[Extracted data entries]
..........
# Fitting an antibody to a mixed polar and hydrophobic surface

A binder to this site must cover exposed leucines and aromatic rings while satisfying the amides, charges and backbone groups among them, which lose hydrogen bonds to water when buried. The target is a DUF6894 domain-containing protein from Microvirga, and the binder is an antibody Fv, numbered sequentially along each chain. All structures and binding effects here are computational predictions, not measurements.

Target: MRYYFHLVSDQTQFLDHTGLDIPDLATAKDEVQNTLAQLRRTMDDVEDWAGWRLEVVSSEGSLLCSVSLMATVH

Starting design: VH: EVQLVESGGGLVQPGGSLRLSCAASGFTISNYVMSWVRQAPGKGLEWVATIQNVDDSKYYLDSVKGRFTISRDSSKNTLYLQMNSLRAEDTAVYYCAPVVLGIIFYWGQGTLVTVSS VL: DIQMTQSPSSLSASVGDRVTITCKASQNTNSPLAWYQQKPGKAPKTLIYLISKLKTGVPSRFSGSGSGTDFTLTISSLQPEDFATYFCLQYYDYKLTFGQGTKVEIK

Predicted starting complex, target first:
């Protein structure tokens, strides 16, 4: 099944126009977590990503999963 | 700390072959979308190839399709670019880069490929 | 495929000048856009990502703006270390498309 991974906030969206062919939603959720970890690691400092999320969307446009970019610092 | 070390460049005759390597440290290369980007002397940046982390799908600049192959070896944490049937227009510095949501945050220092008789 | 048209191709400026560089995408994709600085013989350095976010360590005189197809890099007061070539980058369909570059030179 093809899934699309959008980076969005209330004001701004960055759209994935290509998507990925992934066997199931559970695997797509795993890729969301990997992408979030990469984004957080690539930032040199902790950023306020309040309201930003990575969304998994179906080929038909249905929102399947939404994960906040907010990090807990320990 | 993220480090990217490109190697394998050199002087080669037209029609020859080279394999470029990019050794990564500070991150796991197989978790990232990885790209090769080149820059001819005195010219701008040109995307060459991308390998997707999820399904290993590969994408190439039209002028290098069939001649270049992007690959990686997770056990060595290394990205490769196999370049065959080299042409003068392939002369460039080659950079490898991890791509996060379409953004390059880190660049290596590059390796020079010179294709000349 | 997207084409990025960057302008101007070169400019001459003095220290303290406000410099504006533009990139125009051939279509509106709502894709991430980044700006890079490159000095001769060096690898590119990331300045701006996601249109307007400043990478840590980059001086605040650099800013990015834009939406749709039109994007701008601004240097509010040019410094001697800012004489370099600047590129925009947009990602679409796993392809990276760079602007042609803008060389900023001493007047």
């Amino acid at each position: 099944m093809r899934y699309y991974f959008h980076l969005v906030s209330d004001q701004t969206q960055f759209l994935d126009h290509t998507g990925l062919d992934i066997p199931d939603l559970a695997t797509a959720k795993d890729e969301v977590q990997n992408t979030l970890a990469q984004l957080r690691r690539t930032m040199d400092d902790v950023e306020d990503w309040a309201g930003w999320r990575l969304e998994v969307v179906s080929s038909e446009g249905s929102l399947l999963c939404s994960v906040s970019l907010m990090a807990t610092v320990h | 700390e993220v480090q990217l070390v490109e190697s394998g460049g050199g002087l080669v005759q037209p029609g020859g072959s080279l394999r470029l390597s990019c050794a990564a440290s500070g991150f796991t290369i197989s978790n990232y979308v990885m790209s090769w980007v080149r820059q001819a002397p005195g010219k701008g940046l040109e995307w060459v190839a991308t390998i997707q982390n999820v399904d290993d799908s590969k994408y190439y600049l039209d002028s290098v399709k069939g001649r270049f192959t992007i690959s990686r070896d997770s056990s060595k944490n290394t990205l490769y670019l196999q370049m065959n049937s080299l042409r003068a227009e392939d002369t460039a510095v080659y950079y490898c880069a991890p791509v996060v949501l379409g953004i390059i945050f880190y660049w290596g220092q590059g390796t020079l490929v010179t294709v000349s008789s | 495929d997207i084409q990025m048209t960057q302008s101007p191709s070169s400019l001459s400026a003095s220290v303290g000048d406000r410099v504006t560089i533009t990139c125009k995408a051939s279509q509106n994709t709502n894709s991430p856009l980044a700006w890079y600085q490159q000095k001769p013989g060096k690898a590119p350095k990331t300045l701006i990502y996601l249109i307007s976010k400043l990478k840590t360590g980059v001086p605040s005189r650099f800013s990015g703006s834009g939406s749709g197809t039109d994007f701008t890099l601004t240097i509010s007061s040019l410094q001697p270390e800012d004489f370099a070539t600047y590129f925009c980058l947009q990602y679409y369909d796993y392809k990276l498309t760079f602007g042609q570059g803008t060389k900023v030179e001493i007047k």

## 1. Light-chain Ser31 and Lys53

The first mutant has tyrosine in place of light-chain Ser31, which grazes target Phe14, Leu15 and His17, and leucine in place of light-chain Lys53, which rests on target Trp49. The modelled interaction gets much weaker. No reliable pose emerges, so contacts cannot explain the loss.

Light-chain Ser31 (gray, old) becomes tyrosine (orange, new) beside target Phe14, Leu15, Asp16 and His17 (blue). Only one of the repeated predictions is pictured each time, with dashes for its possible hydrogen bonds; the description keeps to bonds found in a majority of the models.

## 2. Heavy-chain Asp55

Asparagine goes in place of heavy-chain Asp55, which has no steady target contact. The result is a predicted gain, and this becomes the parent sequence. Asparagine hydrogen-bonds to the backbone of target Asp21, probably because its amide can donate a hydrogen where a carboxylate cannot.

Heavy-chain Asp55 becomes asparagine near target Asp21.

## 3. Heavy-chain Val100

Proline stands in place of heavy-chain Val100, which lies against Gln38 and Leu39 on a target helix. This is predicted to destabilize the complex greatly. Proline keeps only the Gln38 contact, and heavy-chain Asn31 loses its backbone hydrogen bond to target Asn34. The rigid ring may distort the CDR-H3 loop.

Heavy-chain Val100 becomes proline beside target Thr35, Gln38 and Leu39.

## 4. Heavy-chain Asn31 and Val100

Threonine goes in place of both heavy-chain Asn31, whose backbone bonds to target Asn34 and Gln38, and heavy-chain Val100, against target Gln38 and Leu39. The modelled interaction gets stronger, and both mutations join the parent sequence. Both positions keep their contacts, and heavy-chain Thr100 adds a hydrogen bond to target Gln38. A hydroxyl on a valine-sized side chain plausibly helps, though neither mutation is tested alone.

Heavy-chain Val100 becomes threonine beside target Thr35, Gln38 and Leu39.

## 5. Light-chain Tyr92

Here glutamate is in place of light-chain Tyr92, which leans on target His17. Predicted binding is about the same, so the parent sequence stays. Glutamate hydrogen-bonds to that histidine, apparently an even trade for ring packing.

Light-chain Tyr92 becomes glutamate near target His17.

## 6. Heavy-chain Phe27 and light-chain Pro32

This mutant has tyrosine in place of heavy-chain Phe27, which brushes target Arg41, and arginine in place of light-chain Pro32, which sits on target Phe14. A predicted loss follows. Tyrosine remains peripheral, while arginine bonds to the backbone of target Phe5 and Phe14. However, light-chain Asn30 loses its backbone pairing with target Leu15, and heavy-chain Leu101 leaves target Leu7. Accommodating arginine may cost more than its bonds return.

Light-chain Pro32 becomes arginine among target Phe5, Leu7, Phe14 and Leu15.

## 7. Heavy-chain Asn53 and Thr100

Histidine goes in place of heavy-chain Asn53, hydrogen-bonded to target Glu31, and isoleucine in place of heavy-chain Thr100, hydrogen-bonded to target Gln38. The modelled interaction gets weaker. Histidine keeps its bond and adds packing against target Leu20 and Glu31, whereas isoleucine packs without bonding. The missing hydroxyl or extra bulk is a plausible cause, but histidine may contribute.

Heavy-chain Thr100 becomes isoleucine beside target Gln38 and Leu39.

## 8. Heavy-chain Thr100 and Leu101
..........
* [Work request]
Copy the lines above exactly. Start with the line containing "## 3. Heavy-chain Val100", end with the line containing "Light-chain Tyr92 becomes", and include both.

* [Solution below]
## 3. Heavy-chain Val100

Proline stands in place of heavy-chain Val100, which lies against Gln38 and Leu39 on a target helix. This is predicted to destabilize the complex greatly. Proline keeps only the Gln38 contact, and heavy-chain Asn31 loses its backbone hydrogen bond to target Asn34. The rigid ring may distort the CDR-H3 loop.

Heavy-chain Val100 becomes proline beside target Thr35, Gln38 and Leu39.

## 4. Heavy-chain Asn31 and Val100

Threonine goes in place of both heavy-chain Asn31, whose backbone bonds to target Asn34 and Gln38, and heavy-chain Val100, against target Gln38 and Leu39. The modelled interaction gets stronger, and both mutations join the parent sequence. Both positions keep their contacts, and heavy-chain Thr100 adds a hydrogen bond to target Gln38. A hydroxyl on a valine-sized side chain plausibly helps, though neither mutation is tested alone.

Heavy-chain Val100 becomes threonine beside target Thr35, Gln38 and Leu39.

## 5. Light-chain Tyr92

Here glutamate is in place of light-chain Tyr92, which leans on target His17. Predicted binding is about the same, so the parent sequence stays. Glutamate hydrogen-bonds to that histidine, apparently an even trade for ring packing.

Light-chain Tyr92 becomes glutamate near target His17.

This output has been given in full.